Dataset entries
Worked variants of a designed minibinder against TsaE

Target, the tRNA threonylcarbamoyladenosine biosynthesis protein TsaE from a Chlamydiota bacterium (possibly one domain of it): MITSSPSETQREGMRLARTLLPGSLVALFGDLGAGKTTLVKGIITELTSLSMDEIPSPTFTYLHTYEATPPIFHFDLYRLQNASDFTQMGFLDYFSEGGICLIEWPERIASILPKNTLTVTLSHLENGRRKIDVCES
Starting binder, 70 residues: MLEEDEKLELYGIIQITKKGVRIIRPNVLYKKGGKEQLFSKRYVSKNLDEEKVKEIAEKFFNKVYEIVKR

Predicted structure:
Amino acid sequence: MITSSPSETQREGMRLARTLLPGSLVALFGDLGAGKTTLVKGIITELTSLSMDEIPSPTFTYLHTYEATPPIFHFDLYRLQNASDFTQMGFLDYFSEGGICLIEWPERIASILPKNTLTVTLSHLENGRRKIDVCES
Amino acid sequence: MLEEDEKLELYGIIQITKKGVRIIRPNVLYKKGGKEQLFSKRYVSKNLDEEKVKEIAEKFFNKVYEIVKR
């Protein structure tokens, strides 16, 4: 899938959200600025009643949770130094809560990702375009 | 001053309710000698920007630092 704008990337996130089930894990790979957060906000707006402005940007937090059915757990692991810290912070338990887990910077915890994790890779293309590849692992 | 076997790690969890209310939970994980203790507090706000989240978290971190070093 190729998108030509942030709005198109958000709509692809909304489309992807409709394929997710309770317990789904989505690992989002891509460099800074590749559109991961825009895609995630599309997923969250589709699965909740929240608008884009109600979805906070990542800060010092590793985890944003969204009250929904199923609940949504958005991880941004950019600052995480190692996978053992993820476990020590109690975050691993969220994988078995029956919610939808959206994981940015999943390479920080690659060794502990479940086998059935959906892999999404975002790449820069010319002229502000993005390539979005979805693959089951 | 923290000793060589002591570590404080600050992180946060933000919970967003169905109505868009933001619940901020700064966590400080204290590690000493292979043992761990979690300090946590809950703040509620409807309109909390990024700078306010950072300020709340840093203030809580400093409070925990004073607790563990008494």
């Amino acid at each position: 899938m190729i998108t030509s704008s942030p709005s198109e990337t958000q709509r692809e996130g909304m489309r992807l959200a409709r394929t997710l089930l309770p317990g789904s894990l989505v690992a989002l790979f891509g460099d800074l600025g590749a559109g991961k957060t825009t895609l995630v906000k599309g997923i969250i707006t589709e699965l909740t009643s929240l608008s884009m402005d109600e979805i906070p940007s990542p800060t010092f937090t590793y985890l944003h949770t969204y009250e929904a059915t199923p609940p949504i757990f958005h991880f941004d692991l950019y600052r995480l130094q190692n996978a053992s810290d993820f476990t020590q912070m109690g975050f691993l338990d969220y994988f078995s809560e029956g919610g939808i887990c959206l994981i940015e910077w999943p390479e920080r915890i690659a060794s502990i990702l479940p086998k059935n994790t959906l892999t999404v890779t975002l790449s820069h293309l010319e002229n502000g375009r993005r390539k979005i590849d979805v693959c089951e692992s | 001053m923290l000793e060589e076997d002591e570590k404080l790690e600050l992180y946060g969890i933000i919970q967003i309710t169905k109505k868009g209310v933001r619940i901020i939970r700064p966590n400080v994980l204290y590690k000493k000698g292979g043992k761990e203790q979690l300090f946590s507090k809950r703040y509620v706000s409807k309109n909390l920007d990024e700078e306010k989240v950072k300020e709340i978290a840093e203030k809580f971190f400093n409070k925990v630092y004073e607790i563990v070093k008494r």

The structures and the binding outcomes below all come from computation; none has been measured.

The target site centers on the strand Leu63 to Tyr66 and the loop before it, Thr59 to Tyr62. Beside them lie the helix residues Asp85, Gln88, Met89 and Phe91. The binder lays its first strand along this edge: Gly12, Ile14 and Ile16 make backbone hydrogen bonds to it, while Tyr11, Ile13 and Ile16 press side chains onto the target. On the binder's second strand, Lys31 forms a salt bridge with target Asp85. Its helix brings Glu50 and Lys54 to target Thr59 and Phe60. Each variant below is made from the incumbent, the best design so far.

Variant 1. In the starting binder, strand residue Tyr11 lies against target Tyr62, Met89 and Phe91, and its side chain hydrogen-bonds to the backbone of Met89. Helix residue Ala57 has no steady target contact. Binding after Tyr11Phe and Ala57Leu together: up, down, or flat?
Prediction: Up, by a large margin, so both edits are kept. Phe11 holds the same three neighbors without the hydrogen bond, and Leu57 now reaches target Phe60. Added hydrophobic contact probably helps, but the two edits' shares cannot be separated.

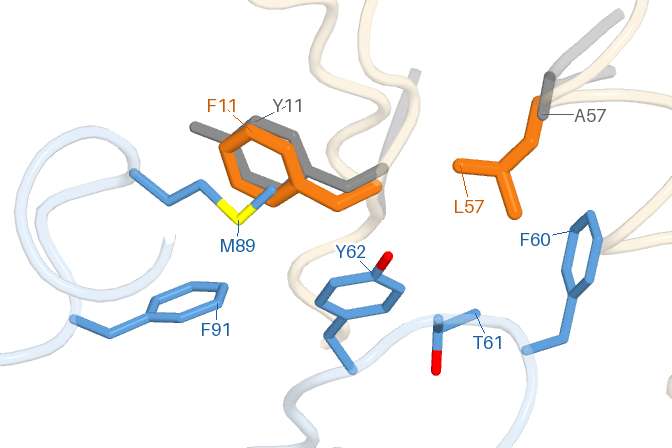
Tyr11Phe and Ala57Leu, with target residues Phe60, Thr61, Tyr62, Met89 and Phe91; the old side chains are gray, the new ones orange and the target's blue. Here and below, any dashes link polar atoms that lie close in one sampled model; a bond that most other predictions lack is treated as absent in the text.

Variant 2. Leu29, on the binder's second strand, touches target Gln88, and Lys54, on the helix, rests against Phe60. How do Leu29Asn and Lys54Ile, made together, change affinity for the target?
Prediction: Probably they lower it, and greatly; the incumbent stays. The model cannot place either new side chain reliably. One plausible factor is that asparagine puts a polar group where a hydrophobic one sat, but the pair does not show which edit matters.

Prompt »
Copy out every entry above word for word; omit the images.

Your solution »
Worked variants of a designed minibinder against TsaE

Target, the tRNA threonylcarbamoyladenosine biosynthesis protein TsaE from a Chlamydiota bacterium (possibly one domain of it): MITSSPSETQREGMRLARTLLPGSLVALFGDLGAGKTTLVKGIITELTSLSMDEIPSPTFTYLHTYEATPPIFHFDLYRLQNASDFTQMGFLDYFSEGGICLIEWPERIASILPKNTLTVTLSHLENGRRKIDVCES
Starting binder, 70 residues: MLEEDEKLELYGIIQITKKGVRIIRPNVLYKKGGKEQLFSKRYVSKNLDEEKVKEIAEKFFNKVYEIVKR

Predicted structure:
Amino acid sequence: MITSSPSETQREGMRLARTLLPGSLVALFGDLGAGKTTLVKGIITELTSLSMDEIPSPTFTYLHTYEATPPIFHFDLYRLQNASDFTQMGFLDYFSEGGICLIEWPERIASILPKNTLTVTLSHLENGRRKIDVCES
Amino acid sequence: MLEEDEKLELYGIIQITKKGVRIIRPNVLYKKGGKEQLFSKRYVSKNLDEEKVKEIAEKFFNKVYEIVKR
């Protein structure tokens, strides 16, 4: 899938959200600025009643949770130094809560990702375009 | 001053309710000698920007630092 704008990337996130089930894990790979957060906000707006402005940007937090059915757990692991810290912070338990887990910077915890994790890779293309590849692992 | 076997790690969890209310939970994980203790507090706000989240978290971190070093 190729998108030509942030709005198109958000709509692809909304489309992807409709394929997710309770317990789904989505690992989002891509460099800074590749559109991961825009895609995630599309997923969250589709699965909740929240608008884009109600979805906070990542800060010092590793985890944003969204009250929904199923609940949504958005991880941004950019600052995480190692996978053992993820476990020590109690975050691993969220994988078995029956919610939808959206994981940015999943390479920080690659060794502990479940086998059935959906892999999404975002790449820069010319002229502000993005390539979005979805693959089951 | 923290000793060589002591570590404080600050992180946060933000919970967003169905109505868009933001619940901020700064966590400080204290590690000493292979043992761990979690300090946590809950703040509620409807309109909390990024700078306010950072300020709340840093203030809580400093409070925990004073607790563990008494």
């Amino acid at each position: 899938m190729i998108t030509s704008s942030p709005s198109e990337t958000q709509r692809e996130g909304m489309r992807l959200a409709r394929t997710l089930l309770p317990g789904s894990l989505v690992a989002l790979f891509g460099d800074l600025g590749a559109g991961k957060t825009t895609l995630v906000k599309g997923i969250i707006t589709e699965l909740t009643s929240l608008s884009m402005d109600e979805i906070p940007s990542p800060t010092f937090t590793y985890l944003h949770t969204y009250e929904a059915t199923p609940p949504i757990f958005h991880f941004d692991l950019y600052r995480l130094q190692n996978a053992s810290d993820f476990t020590q912070m109690g975050f691993l338990d969220y994988f078995s809560e029956g919610g939808i887990c959206l994981i940015e910077w999943p390479e920080r915890i690659a060794s502990i990702l479940p086998k059935n994790t959906l892999t999404v890779t975002l790449s820069h293309l010319e002229n502000g375009r993005r390539k979005i590849d979805v693959c089951e692992s | 001053m923290l000793e060589e076997d002591e570590k404080l790690e600050l992180y946060g969890i933000i919970q967003i309710t169905k109505k868009g209310v933001r619940i901020i939970r700064p966590n400080v994980l204290y590690k000493k000698g292979g043992k761990e203790q979690l300090f946590s507090k809950r703040y509620v706000s409807k309109n909390l920007d990024e700078e306010k989240v950072k300020e709340i978290a840093e203030k809580f971190f400093n409070k925990v630092y004073e607790i563990v070093k008494r």

The structures and the binding outcomes below all come from computation; none has been measured.

The target site centers on the strand Leu63 to Tyr66 and the loop before it, Thr59 to Tyr62. Beside them lie the helix residues Asp85, Gln88, Met89 and Phe91. The binder lays its first strand along this edge: Gly12, Ile14 and Ile16 make backbone hydrogen bonds to it, while Tyr11, Ile13 and Ile16 press side chains onto the target. On the binder's second strand, Lys31 forms a salt bridge with target Asp85. Its helix brings Glu50 and Lys54 to target Thr59 and Phe60. Each variant below is made from the incumbent, the best design so far.

Variant 1. In the starting binder, strand residue Tyr11 lies against target Tyr62, Met89 and Phe91, and its side chain hydrogen-bonds to the backbone of Met89. Helix residue Ala57 has no steady target contact. Binding after Tyr11Phe and Ala57Leu together: up, down, or flat?
Prediction: Up, by a large margin, so both edits are kept. Phe11 holds the same three neighbors without the hydrogen bond, and Leu57 now reaches target Phe60. Added hydrophobic contact probably helps, but the two edits' shares cannot be separated.

Tyr11Phe and Ala57Leu, with target residues Phe60, Thr61, Tyr62, Met89 and Phe91; the old side chains are gray, the new ones orange and the target's blue. Here and below, any dashes link polar atoms that lie close in one sampled model; a bond that most other predictions lack is treated as absent in the text.

Variant 2. Leu29, on the binder's second strand, touches target Gln88, and Lys54, on the helix, rests against Phe60. How do Leu29Asn and Lys54Ile, made together, change affinity for the target?
Prediction: Probably they lower it, and greatly; the incumbent stays. The model cannot place either new side chain reliably. One plausible factor is that asparagine puts a polar group where a hydrophobic one sat, but the pair does not show which edit matters.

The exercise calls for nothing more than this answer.